__Required action__.
What are the lines, word for word, from the line with "Does L11F+F65G in" up to and including the line with "## Design 2: L11N+F65Y" in the records below? Omit the pictures.

Dataset excerpts:
──────────────────────────────

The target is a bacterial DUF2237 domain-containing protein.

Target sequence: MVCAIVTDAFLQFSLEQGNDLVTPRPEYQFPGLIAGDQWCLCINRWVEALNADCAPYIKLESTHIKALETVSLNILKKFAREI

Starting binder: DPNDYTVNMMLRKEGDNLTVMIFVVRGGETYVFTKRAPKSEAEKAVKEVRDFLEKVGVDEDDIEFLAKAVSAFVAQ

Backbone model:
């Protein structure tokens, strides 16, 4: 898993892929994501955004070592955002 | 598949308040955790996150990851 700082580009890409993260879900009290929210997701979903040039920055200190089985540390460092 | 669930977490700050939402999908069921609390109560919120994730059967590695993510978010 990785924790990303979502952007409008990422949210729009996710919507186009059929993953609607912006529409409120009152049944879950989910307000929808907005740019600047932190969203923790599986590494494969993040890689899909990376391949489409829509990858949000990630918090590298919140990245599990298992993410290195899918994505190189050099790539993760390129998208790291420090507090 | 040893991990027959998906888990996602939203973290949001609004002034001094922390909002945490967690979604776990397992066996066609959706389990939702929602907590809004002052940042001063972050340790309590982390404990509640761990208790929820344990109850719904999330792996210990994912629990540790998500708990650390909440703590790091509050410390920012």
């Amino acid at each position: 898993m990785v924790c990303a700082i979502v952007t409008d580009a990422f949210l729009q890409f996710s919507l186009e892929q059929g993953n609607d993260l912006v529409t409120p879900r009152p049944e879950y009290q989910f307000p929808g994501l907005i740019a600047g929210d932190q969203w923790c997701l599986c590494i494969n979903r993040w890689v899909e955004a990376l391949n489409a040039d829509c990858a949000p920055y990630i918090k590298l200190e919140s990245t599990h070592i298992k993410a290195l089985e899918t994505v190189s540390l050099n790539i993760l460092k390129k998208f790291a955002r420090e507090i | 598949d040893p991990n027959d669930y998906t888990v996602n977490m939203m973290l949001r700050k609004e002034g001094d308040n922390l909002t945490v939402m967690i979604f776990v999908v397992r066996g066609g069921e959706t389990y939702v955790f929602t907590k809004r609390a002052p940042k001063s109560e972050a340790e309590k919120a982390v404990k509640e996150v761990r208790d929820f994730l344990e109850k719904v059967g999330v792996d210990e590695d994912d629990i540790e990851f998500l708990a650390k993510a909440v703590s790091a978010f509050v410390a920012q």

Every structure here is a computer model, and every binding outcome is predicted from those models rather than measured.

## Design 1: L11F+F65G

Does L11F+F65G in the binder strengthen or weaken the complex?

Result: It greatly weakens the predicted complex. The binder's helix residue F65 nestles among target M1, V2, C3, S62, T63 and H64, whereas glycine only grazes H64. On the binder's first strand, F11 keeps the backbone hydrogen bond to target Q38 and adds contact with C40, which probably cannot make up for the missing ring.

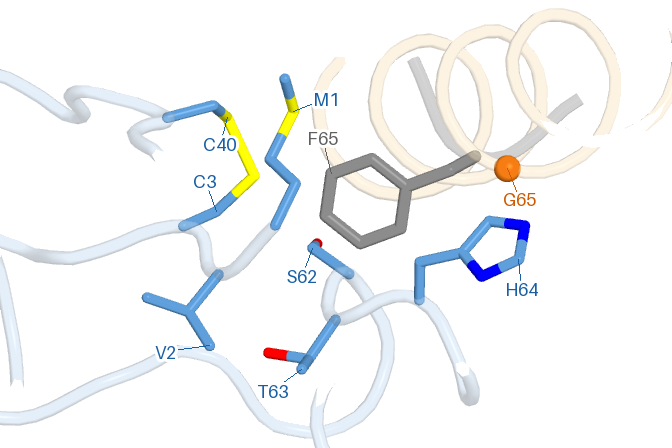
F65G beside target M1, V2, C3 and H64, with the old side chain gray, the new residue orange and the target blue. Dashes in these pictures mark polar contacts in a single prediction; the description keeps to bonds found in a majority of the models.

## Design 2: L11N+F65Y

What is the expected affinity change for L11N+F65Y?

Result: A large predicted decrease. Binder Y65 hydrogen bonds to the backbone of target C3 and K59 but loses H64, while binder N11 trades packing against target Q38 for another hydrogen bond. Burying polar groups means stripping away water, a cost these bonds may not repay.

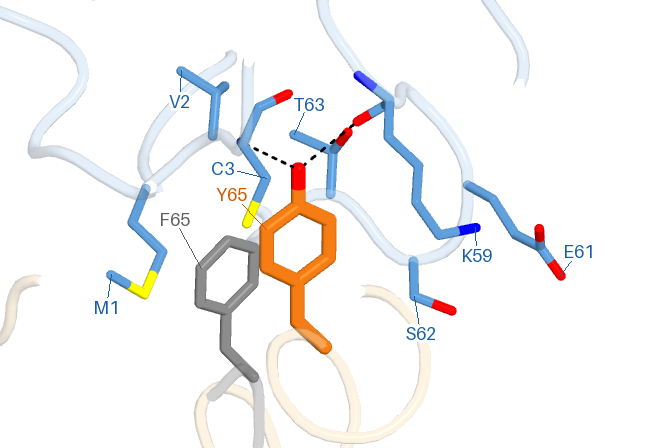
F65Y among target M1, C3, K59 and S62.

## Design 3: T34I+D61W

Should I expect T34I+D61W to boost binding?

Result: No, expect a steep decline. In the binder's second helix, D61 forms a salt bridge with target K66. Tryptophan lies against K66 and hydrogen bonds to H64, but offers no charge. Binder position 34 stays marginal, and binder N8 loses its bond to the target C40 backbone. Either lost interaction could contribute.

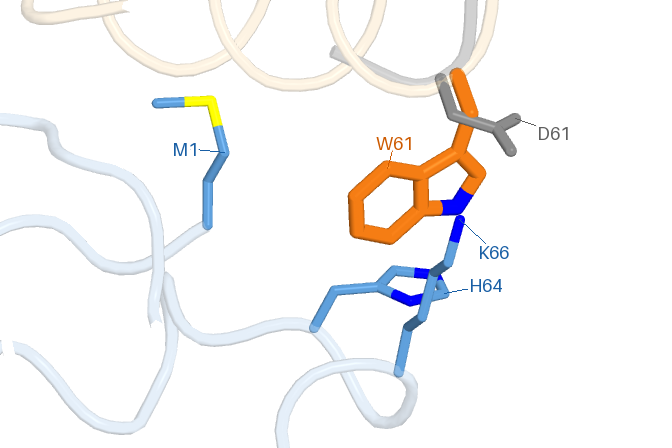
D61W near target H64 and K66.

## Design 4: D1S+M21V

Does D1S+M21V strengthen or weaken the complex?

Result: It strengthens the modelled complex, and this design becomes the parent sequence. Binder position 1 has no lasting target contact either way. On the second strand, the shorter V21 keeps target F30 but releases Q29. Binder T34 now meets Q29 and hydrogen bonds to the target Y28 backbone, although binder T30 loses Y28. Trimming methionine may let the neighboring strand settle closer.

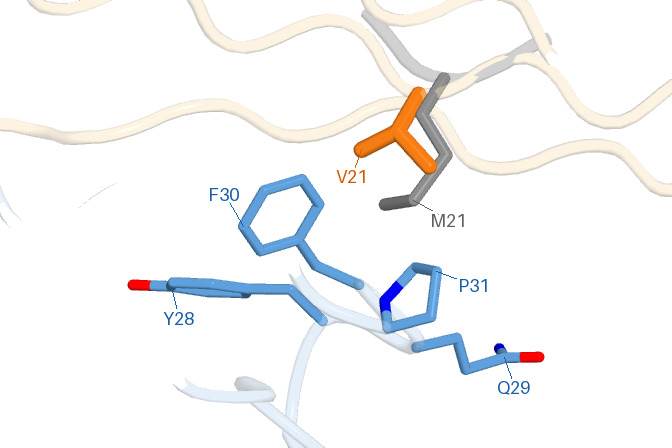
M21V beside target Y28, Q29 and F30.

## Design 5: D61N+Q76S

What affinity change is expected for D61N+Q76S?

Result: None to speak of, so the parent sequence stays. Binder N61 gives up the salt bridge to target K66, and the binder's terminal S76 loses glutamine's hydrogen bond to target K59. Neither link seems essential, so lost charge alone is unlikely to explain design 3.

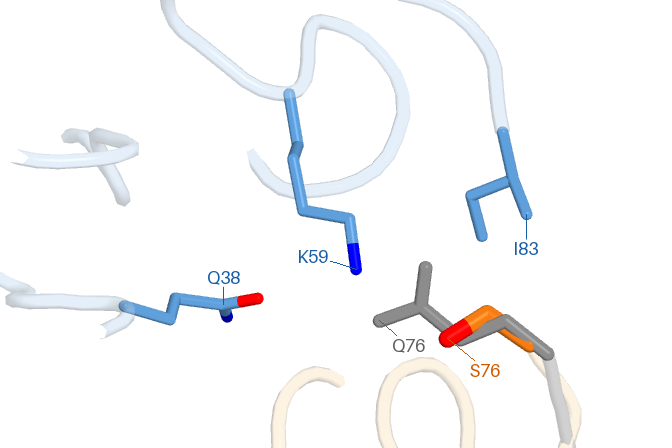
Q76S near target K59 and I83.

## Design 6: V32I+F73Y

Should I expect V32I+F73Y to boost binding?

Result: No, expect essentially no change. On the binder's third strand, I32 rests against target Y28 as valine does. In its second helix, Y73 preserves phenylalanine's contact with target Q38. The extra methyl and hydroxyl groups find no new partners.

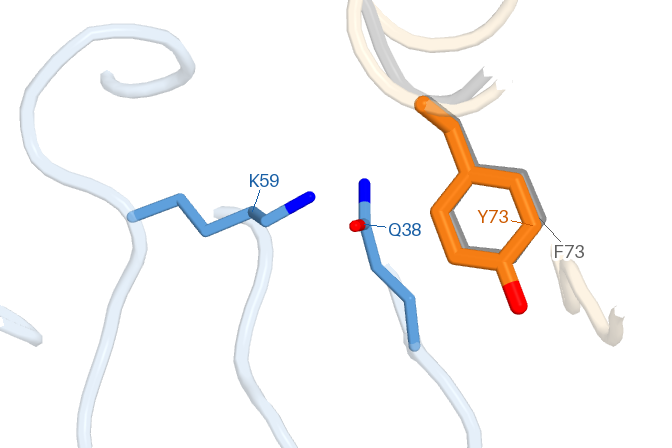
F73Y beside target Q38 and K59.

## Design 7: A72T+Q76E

──────────────────────────────

__Response to this exercise__.
Does L11F+F65G in the binder strengthen or weaken the complex?

Result: It greatly weakens the predicted complex. The binder's helix residue F65 nestles among target M1, V2, C3, S62, T63 and H64, whereas glycine only grazes H64. On the binder's first strand, F11 keeps the backbone hydrogen bond to target Q38 and adds contact with C40, which probably cannot make up for the missing ring.

F65G beside target M1, V2, C3 and H64, with the old side chain gray, the new residue orange and the target blue. Dashes in these pictures mark polar contacts in a single prediction; the description keeps to bonds found in a majority of the models.

## Design 2: L11N+F65Y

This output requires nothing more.